New Project, New website!

My new research project (“Multiscalar gendered temporalities in southeastern African history: Oral voices, lived and inherited pasts, and the deep testimony of time in language”) studies the relation between individual lived time and the longterm and large-scale time of conceptual history.

The focus of the project is specifically on the deeper gendered histories of power among the Yaawo language communities in the cross-border region of present-day Malawi, Mozambique, and Tanzania in southeastern Africa.

The project proposes that examining different timescales side by side allows for more complex narratives about gender and power in African pasts and presents.

The project is funded by the Research Council of Finland 2023-2027.

Website of research project: https://blogs.helsinki.fi/gentempo-africa/

Happy to announce that our special issue is out!

This special issue arose from the International Workshop on “Rethinking Time and Gender in African History” (see conference poster), which I convened in collaboration with my African Studies colleagues at Ghent University, especially Inge Brinkman. After the workshop, Heike Becker and I joined forces to curate this special issue.

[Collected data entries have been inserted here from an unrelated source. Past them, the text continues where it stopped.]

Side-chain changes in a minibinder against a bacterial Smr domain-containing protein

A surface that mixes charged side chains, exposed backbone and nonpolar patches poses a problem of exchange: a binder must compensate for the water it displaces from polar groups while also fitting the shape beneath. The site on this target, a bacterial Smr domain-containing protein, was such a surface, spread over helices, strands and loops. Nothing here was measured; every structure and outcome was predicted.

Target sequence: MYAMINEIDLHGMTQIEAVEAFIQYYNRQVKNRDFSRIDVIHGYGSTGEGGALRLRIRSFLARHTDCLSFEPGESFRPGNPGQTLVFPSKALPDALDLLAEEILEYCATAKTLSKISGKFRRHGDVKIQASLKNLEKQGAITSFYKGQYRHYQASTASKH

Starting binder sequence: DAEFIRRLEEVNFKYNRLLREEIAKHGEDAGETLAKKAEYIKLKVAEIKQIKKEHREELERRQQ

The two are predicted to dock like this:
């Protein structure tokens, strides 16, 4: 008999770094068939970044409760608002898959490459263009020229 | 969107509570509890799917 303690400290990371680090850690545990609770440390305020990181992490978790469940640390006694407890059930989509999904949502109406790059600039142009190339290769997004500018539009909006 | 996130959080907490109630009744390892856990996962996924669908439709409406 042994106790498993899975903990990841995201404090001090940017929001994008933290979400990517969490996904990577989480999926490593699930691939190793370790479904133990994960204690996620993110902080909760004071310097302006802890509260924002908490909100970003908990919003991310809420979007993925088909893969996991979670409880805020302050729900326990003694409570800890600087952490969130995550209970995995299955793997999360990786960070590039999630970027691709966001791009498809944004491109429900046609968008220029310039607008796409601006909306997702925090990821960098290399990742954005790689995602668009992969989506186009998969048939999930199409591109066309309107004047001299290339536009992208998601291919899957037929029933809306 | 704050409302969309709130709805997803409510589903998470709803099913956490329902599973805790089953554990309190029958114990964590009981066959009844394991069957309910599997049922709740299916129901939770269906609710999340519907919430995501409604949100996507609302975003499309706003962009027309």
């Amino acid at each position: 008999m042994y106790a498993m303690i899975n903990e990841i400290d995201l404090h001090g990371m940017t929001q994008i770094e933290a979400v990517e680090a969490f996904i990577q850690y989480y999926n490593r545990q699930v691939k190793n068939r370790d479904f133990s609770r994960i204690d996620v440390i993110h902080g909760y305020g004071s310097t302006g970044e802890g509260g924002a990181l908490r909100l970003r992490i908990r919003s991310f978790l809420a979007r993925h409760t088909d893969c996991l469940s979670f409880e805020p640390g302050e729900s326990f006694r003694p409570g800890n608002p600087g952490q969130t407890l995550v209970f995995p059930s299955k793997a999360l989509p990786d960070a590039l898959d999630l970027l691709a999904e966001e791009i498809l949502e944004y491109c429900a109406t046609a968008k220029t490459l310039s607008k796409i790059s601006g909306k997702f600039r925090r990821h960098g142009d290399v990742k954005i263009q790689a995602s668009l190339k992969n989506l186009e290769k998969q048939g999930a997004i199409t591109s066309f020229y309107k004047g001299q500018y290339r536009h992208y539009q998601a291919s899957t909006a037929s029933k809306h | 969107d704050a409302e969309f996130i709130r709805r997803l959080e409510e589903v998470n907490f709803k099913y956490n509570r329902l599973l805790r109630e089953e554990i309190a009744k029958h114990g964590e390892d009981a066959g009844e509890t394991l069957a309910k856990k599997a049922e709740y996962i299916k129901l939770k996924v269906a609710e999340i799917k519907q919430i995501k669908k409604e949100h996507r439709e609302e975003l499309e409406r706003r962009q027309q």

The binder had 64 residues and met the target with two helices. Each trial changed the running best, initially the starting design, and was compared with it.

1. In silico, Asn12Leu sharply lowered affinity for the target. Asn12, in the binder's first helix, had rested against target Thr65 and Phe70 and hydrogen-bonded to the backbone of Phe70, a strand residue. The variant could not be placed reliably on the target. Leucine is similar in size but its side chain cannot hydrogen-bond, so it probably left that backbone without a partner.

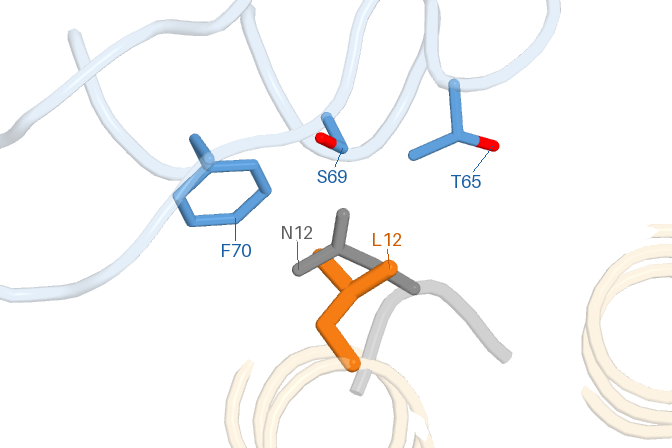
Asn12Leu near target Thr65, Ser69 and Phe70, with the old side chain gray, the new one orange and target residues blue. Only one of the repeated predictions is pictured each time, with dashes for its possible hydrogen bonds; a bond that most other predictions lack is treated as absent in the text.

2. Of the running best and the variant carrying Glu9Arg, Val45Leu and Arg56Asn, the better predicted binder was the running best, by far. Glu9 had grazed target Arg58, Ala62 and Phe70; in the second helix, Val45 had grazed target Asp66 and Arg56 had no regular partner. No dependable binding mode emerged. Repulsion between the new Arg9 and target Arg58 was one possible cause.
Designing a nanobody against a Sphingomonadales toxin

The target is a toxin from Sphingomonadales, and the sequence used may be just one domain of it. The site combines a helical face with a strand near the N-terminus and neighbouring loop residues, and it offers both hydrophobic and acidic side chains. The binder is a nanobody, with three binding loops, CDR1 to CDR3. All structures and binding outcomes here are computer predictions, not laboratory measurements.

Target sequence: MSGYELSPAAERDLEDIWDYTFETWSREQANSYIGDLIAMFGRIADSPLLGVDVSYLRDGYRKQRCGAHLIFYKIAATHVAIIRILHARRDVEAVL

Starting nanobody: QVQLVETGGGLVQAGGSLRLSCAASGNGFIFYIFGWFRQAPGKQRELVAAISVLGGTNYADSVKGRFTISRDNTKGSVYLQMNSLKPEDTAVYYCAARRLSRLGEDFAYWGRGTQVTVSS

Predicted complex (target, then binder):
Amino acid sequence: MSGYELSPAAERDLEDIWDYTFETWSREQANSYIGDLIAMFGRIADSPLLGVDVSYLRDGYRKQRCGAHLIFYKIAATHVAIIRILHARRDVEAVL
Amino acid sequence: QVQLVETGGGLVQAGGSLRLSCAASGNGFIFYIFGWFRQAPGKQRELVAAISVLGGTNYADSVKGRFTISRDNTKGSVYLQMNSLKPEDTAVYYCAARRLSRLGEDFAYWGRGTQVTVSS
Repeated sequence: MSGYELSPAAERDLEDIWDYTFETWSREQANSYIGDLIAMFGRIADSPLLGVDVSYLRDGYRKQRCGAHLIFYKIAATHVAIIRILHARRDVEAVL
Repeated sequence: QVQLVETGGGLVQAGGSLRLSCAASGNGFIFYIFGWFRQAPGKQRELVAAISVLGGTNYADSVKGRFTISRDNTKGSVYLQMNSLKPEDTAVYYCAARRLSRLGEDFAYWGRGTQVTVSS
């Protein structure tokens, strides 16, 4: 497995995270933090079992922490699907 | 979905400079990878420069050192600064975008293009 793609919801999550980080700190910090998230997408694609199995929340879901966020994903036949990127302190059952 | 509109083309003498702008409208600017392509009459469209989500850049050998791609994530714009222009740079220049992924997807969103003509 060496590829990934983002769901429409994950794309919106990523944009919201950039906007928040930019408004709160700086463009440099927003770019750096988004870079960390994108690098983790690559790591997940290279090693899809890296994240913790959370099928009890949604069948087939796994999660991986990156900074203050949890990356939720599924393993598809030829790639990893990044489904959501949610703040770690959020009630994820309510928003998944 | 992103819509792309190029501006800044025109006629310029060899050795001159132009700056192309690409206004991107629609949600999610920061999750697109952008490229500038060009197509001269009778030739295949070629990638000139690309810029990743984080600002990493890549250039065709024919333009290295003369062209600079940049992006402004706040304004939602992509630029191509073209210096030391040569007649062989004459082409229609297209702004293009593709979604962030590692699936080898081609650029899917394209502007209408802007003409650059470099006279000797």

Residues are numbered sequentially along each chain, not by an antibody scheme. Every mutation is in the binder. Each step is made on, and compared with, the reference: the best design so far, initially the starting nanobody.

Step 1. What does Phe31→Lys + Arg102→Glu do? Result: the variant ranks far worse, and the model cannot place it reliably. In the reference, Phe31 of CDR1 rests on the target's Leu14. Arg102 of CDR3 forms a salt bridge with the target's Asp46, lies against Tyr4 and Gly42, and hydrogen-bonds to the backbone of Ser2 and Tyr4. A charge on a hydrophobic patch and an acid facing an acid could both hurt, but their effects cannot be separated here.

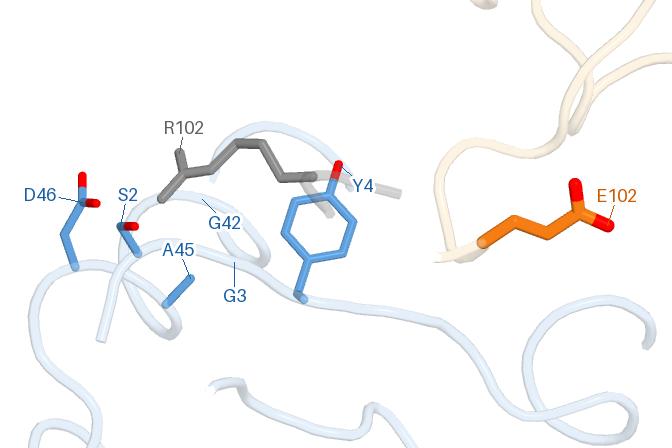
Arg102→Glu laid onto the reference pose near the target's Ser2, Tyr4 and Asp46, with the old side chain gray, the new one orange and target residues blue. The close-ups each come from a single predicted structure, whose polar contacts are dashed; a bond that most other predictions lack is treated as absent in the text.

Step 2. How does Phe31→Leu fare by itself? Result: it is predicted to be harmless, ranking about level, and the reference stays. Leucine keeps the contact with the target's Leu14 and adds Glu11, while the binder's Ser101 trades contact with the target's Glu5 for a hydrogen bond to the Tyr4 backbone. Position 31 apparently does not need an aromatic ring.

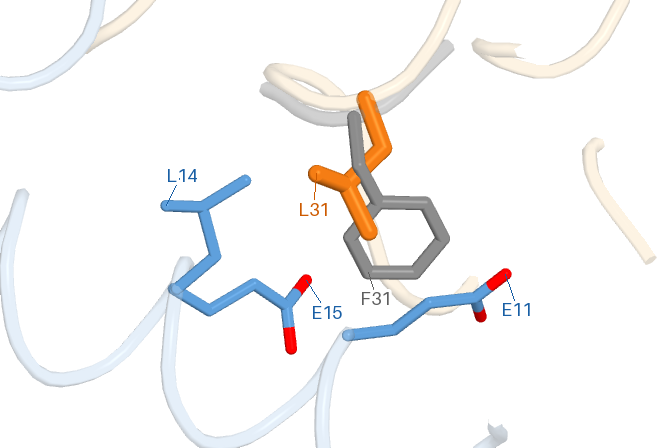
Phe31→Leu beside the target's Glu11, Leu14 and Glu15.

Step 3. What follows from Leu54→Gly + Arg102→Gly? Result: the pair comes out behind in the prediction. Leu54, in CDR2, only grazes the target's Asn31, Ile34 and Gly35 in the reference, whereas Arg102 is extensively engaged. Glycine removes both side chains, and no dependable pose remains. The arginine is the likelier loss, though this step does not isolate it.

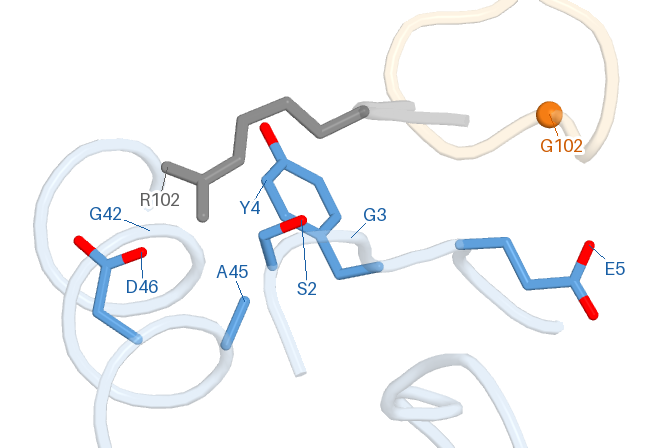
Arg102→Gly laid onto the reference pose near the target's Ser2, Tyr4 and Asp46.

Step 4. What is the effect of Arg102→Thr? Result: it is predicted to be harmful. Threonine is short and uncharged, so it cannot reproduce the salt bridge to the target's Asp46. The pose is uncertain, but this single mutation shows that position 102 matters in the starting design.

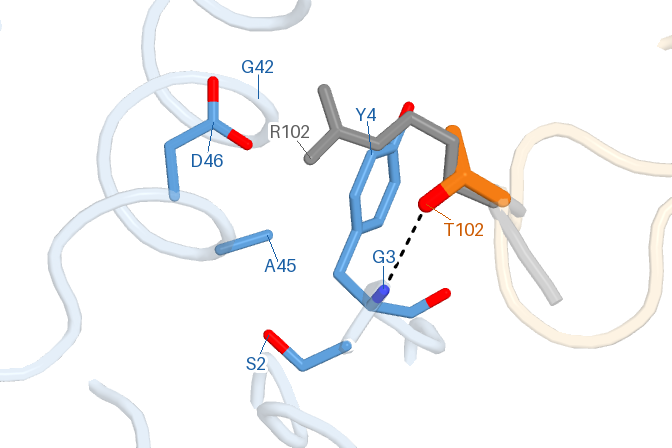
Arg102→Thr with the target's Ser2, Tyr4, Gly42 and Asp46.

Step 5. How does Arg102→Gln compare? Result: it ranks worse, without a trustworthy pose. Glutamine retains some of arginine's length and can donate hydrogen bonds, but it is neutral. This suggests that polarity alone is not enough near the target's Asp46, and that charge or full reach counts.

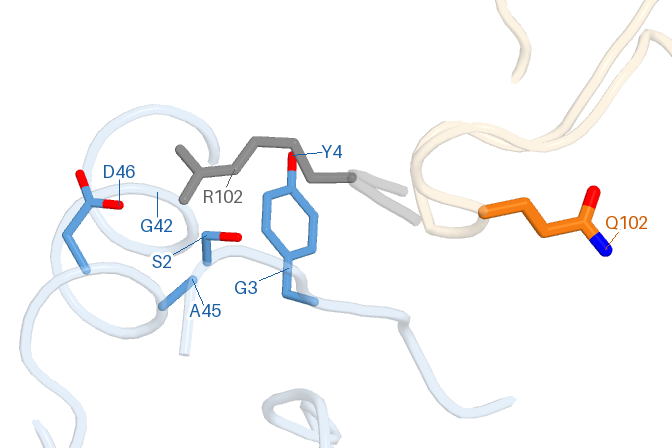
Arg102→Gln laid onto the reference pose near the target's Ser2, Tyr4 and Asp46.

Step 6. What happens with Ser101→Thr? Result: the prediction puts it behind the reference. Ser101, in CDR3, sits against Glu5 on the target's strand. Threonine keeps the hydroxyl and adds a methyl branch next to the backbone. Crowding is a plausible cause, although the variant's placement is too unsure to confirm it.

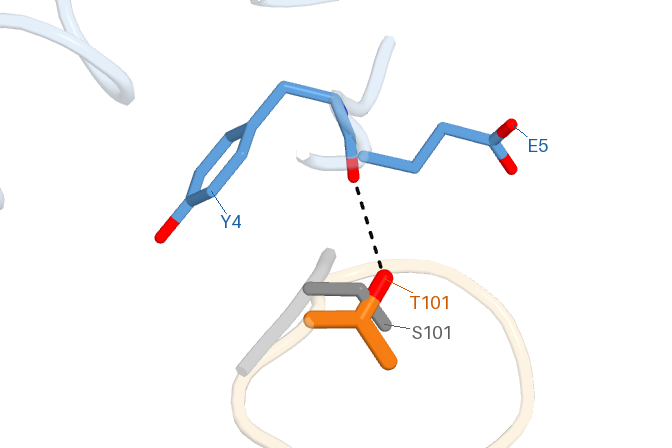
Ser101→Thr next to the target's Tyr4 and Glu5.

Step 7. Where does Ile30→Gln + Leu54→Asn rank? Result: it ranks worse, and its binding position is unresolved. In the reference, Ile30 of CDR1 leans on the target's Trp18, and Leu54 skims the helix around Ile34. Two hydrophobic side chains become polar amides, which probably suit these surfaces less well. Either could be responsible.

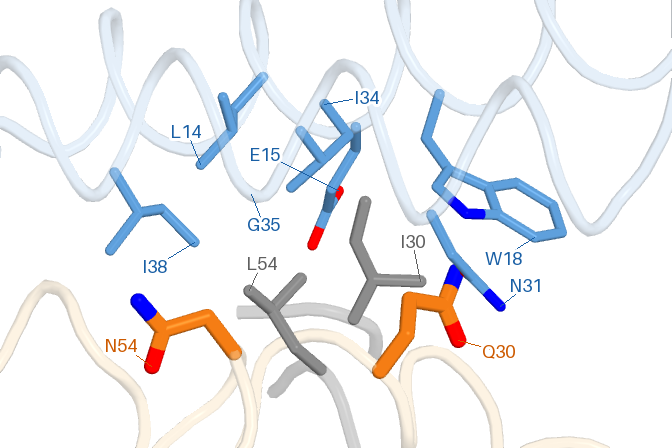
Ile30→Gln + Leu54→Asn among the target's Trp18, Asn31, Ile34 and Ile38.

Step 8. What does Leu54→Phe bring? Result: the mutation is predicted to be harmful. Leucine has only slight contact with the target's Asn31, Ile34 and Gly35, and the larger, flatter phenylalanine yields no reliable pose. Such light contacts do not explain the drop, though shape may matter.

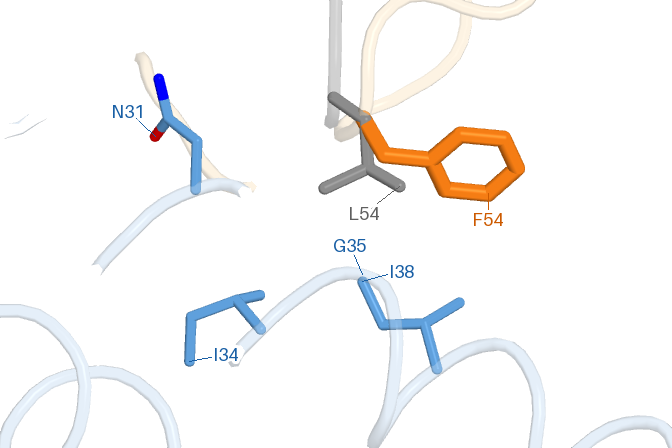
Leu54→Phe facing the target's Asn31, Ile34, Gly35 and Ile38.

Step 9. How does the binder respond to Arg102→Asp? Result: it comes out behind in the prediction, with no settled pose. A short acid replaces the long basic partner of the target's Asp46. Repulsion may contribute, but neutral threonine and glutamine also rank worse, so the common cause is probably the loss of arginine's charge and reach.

I hope you enjoy reading these fantastic and thought-provoking articles! #OpenAccess on top of everything.

(See below for the synopsis, table of contents, and links to articles.)

‘“The rainha is the boss!”: On Masculinities, Time and Precolonial Women of Authority in Northern Mozambique’, Gender & History (2022)

This article focuses on the oral historical narratives about precolonial women of authority (or rainhas in Portuguese) to explore the deeper history of gendered power in northern Mozambique.

History-telling is a gendered practice, and nowadays male elders are usually the ones most knowledgeable in these narratives. Moreover, telling these tales – which in interview situations involves personal interpretations and comments – the men also story gendered temporal worlds. This article looks more closely at two seemingly clashing (and incompatible) storylines that emerge in the oral history material. One tells of women’s spiritual-political power in the Yaawo chieftaincies in precolonial times, while the other tells a narrative of masculinised power and woman’s subordinate position in relation to male leaders. The article focus’s especially on how the male narrators talk about masculinity and how different models of masculinity in turn shape the historical narratives they tell.